Atish Choudhury: Sure.
Zachary Klaassen: How does this inform future trials, maybe things that are already happening? How do we talk to our patients about this now?
Atish Choudhury: Yeah. So in terms of informing future trials, I think we have some kind of parameters that we can design around because we also found that patients who had high-volume metastatic disease were the ones who are more likely to have to resume treatment, which certainly makes sense. And patients who had radiation to sites of metastasis were actually less likely to have to resume treatment during this follow-up period. So it gives us just some benchmarks to compare against if we're going to do some adjustments in terms of larger trials that might incorporate things like PET imaging or cell-free DNA-based biomarkers or might be more selective around the population that enroll. That's not to say that high-volume patients can't get a treatment break. It's just that they're more likely to have to resume, which again is something to be expected. In terms of how we counsel our patients, I'll just a little bit cheat and say that even before this data, it was quite routine for me to actually give patient treatment breaks because of my own clinical experience with treatment interruption and seeing what we see in terms of likelihood of recurrence.
So in patients who actually have radiation or some focal treatment to all sites of disease and you treat them for a couple years and then you stop treatment, there's actually a large number of those patients who are many years out from the end of treatment and haven't need to have any resumption of treatment and patients who don't have local treatment to all sites of disease, they're more likely to have regrowth, but then you can treat them again. And so when you're counseling an individual patient, you have to say that we just don't have level-one evidence around treatment interruption versus continuous treatment in the era of ADT with androgen receptor pathway inhibitors because all the trials were designed for continuous treatment. If you think about the bladder cancer trials with pembrolizumab, the pembrolizumab was stopped at two years, but in these studies, they were actually given continuously without a comparator for a shorter period of time.

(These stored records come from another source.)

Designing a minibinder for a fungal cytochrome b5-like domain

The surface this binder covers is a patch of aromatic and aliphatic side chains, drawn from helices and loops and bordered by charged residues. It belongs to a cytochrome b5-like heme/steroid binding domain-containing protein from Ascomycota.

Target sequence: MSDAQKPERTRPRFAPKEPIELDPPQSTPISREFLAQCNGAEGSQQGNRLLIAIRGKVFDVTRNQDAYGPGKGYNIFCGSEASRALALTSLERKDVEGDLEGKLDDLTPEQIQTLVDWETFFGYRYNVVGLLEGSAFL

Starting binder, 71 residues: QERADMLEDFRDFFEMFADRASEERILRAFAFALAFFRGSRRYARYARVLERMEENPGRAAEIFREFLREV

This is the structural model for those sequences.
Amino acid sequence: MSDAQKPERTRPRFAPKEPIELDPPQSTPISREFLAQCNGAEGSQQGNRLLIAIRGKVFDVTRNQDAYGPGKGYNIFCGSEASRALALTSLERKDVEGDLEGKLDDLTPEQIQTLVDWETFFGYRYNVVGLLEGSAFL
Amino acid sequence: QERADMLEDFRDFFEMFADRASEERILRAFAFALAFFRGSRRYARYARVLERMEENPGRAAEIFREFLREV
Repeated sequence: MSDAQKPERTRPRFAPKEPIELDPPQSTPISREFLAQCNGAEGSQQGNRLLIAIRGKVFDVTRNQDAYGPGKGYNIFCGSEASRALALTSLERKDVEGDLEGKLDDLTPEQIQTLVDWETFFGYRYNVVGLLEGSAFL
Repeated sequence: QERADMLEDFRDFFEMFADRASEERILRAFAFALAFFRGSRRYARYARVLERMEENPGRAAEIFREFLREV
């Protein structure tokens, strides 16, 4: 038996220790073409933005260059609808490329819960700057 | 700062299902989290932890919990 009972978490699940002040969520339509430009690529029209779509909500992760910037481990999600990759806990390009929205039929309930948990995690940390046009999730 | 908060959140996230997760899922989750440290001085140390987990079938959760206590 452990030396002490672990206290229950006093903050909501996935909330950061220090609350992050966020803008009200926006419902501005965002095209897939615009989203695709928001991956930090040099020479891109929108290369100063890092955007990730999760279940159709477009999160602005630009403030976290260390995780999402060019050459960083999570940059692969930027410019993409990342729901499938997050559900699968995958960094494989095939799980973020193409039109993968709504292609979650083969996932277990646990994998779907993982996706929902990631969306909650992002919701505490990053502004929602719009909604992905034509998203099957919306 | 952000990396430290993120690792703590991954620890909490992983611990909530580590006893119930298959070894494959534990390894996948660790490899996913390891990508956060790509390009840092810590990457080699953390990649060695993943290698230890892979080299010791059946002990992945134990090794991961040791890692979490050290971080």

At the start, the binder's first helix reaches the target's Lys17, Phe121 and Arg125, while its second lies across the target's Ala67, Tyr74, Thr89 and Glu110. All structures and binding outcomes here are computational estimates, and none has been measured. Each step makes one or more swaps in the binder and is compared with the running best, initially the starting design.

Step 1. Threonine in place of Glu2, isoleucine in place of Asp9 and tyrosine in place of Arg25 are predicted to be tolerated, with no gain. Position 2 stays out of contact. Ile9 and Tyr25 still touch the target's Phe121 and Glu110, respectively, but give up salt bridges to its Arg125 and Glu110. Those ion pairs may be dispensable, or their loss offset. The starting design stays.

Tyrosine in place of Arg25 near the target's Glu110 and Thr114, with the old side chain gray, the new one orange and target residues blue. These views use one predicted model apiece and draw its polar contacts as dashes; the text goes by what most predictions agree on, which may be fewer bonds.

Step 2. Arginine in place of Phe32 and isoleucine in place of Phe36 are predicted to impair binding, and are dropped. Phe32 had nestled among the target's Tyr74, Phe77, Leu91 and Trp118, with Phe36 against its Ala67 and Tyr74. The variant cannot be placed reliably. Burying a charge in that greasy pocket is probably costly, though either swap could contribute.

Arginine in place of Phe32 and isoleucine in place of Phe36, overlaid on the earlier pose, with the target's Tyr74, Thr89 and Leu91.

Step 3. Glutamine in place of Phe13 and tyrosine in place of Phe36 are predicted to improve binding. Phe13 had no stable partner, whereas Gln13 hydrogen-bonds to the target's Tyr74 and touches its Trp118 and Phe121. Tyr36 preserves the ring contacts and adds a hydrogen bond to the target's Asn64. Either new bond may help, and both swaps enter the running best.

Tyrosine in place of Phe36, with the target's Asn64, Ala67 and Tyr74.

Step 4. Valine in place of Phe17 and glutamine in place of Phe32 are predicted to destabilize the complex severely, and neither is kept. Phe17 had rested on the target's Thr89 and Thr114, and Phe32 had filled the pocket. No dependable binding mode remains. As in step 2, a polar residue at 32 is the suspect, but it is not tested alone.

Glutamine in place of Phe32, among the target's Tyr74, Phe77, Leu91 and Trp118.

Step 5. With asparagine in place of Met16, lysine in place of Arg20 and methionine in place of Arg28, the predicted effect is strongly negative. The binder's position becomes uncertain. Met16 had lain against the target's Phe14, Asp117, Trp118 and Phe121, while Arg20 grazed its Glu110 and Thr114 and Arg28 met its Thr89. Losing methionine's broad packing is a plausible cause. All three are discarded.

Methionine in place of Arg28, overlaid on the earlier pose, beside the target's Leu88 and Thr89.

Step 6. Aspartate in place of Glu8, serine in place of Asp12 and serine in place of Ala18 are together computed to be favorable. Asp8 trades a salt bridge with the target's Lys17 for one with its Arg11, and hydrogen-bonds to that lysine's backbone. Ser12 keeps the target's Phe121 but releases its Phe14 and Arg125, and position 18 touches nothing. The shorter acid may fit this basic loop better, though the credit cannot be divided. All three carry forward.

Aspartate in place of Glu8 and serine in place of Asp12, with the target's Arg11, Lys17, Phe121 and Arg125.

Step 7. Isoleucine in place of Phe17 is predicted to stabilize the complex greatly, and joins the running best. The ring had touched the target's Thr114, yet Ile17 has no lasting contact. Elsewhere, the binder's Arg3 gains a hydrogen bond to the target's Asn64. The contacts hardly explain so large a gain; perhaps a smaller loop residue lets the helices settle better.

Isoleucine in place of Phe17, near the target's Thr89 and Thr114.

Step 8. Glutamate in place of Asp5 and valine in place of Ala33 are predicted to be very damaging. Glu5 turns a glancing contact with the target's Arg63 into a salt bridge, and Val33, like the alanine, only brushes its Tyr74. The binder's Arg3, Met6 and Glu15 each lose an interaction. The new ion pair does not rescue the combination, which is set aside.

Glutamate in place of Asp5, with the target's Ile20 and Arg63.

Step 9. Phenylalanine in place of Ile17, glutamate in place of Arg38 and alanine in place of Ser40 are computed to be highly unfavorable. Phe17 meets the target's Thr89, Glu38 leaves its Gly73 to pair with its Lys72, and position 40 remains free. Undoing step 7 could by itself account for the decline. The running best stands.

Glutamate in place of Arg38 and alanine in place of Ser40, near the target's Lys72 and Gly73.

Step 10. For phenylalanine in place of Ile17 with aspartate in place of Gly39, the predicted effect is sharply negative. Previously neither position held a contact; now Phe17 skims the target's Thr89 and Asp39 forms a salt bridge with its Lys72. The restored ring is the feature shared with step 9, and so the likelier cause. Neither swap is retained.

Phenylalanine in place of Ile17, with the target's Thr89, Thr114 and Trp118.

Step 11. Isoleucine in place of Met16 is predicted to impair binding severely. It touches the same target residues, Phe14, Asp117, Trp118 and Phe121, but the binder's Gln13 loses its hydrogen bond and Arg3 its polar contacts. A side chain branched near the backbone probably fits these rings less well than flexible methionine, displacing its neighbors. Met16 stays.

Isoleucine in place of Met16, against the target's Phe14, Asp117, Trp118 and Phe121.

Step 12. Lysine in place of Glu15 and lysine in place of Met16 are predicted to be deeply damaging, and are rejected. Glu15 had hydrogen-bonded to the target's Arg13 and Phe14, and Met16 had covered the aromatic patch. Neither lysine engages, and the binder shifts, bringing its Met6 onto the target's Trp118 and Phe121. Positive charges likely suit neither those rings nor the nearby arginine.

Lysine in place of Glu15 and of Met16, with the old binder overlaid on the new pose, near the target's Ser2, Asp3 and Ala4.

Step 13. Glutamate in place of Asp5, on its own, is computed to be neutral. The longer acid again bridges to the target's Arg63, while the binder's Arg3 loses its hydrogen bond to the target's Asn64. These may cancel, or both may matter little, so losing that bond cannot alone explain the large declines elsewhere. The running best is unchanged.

So if you think about things like patient preferences, patient side effects, comorbidities, like competing risks of death, you just counsel the patient, "This is what we see. This is what we expect, this is the kind of probability that you might need to go back on treatment over this period of time," and then the patient can make an informed decision because many patients actually decide, "You know what? I'm actually totally fine and comfortable with the continuous treatment. Just check my bone density every couple years. I'll make sure I'm eating healthy and getting regular exercise to decrease the cardiovascular risks." And they're very comfortable staying on continuous treatment, but many patients are very interested in a break.
Zachary Klaassen: Yeah. Great summary. I think this is great data. We know the cumulative toxic effects of ADT, as you mentioned some of them. Congratulations on the A-DREAM trial. Any final thoughts before we wrap up?

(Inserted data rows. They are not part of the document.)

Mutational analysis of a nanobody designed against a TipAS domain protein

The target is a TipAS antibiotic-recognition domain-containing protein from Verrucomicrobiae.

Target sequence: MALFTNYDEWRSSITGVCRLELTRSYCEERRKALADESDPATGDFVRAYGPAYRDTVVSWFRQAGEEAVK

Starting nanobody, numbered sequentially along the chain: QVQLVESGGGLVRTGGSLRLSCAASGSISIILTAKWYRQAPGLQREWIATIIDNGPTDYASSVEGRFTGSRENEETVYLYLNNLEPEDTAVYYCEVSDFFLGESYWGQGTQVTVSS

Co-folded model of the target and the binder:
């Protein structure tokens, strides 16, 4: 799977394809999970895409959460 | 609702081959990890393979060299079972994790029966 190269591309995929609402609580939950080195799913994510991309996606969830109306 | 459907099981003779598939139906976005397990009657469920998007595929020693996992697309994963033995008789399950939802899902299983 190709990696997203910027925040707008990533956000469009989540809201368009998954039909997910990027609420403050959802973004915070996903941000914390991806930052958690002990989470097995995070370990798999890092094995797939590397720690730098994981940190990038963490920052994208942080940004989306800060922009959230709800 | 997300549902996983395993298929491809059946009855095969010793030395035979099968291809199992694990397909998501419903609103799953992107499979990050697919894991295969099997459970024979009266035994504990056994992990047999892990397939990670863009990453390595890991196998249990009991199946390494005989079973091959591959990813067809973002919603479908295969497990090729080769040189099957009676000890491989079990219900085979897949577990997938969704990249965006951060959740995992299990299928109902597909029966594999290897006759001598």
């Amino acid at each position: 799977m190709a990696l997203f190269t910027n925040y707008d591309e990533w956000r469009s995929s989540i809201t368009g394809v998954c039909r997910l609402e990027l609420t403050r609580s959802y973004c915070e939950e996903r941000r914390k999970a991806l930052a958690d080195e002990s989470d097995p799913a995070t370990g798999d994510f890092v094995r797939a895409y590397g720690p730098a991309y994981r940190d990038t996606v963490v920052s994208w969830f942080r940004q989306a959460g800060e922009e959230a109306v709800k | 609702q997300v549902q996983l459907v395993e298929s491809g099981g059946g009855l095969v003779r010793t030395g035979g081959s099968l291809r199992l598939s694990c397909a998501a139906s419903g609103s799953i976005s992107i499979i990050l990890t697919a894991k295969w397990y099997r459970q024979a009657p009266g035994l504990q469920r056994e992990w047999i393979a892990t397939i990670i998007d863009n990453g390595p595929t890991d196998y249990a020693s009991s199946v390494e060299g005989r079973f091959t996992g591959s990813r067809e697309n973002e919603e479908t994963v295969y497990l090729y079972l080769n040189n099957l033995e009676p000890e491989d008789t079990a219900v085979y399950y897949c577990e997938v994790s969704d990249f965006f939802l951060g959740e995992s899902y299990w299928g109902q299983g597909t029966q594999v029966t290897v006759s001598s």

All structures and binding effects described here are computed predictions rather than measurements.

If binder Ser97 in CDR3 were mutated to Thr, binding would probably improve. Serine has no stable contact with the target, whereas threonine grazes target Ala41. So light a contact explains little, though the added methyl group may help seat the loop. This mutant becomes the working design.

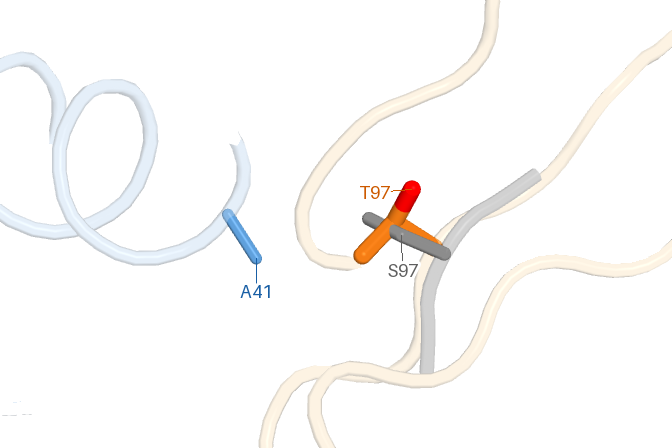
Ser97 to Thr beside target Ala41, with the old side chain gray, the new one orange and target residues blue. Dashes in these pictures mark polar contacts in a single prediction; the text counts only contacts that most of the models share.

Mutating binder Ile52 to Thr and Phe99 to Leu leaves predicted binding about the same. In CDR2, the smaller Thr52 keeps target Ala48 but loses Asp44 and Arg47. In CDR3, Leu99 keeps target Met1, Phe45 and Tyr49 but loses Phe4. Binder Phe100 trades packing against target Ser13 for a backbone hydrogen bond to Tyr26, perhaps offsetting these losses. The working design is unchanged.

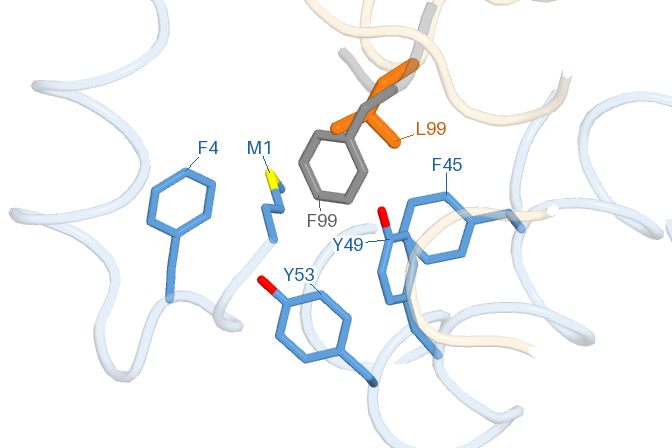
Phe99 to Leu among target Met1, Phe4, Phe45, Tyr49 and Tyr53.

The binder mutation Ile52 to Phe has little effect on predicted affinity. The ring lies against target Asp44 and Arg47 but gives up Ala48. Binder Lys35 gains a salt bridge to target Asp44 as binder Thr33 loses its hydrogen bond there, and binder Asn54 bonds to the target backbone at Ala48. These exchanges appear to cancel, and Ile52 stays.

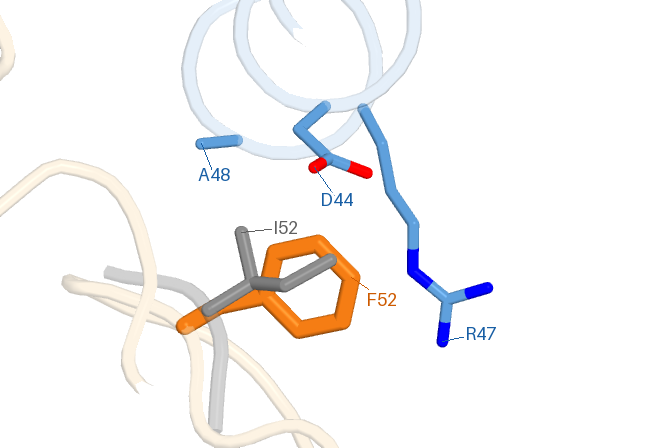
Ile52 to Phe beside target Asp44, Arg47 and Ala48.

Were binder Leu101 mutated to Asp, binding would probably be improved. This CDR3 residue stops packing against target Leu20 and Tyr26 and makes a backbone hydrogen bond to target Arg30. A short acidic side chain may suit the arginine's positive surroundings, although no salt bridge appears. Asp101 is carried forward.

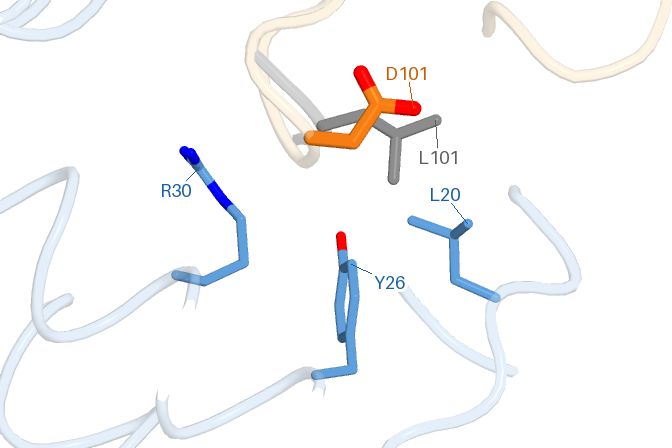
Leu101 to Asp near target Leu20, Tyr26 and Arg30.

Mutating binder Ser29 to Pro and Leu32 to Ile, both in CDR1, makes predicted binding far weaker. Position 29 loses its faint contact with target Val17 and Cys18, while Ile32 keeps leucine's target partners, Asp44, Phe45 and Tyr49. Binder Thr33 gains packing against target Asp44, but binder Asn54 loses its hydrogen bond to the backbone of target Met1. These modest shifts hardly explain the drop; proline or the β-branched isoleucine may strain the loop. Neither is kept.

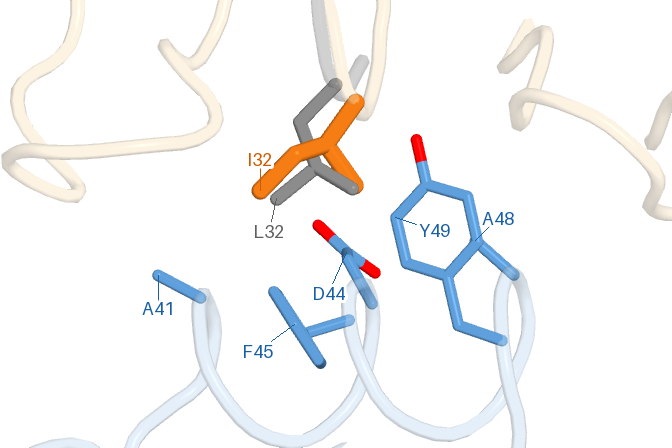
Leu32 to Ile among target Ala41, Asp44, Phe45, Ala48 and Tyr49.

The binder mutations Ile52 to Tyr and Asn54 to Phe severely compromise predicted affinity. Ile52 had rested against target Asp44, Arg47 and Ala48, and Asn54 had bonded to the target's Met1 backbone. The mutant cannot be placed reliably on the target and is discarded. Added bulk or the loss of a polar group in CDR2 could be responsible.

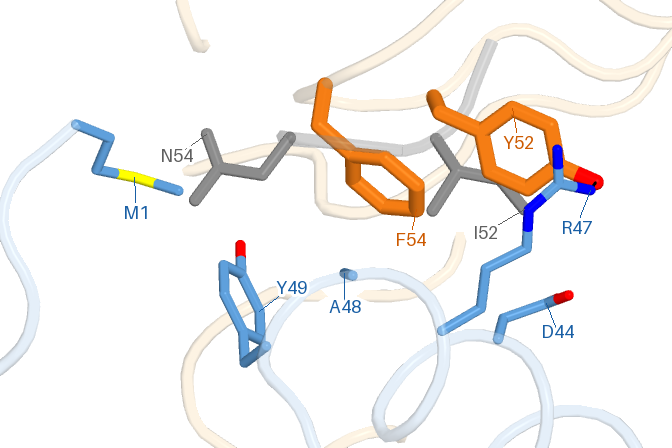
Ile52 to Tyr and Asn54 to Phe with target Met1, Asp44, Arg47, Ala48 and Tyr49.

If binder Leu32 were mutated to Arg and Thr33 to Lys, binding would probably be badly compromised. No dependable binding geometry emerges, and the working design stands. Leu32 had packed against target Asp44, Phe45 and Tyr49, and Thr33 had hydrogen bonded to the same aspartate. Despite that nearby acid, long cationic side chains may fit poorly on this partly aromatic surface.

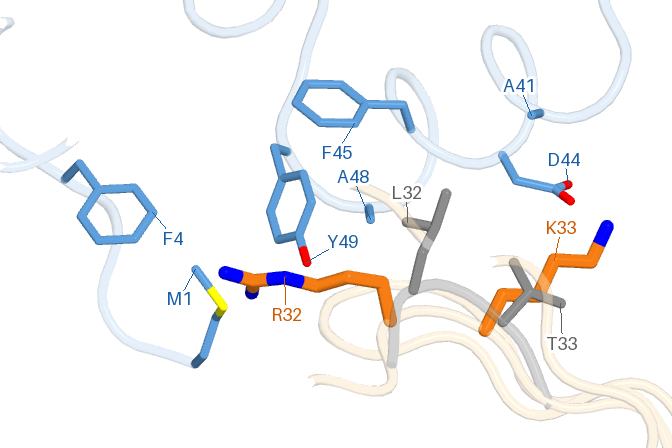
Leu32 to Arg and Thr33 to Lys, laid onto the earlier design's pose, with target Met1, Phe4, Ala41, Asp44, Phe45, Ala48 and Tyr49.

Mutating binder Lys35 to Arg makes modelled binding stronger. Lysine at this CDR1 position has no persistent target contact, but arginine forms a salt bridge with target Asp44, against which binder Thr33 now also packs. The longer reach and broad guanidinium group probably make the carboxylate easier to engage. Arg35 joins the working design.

Atish Choudhury: I think that it's just important because a lot of people in the community really want this level-one evidence around interruption versus continuous treatment. That's probably not going to happen for years and years, but there are other studies along those lines. So there's a EORTC DE-ESCALATE trial that is a randomized comparison between continuous and intermittent treatment. So I think if you have a patient in front of you tomorrow, you have to gather the information that we have and then offer patients choices so that they can make informed decisions.
Zachary Klaassen: Wonderful. Great conversation, Atish. Thank you.
Atish Choudhury: Thank you for the opportunity again.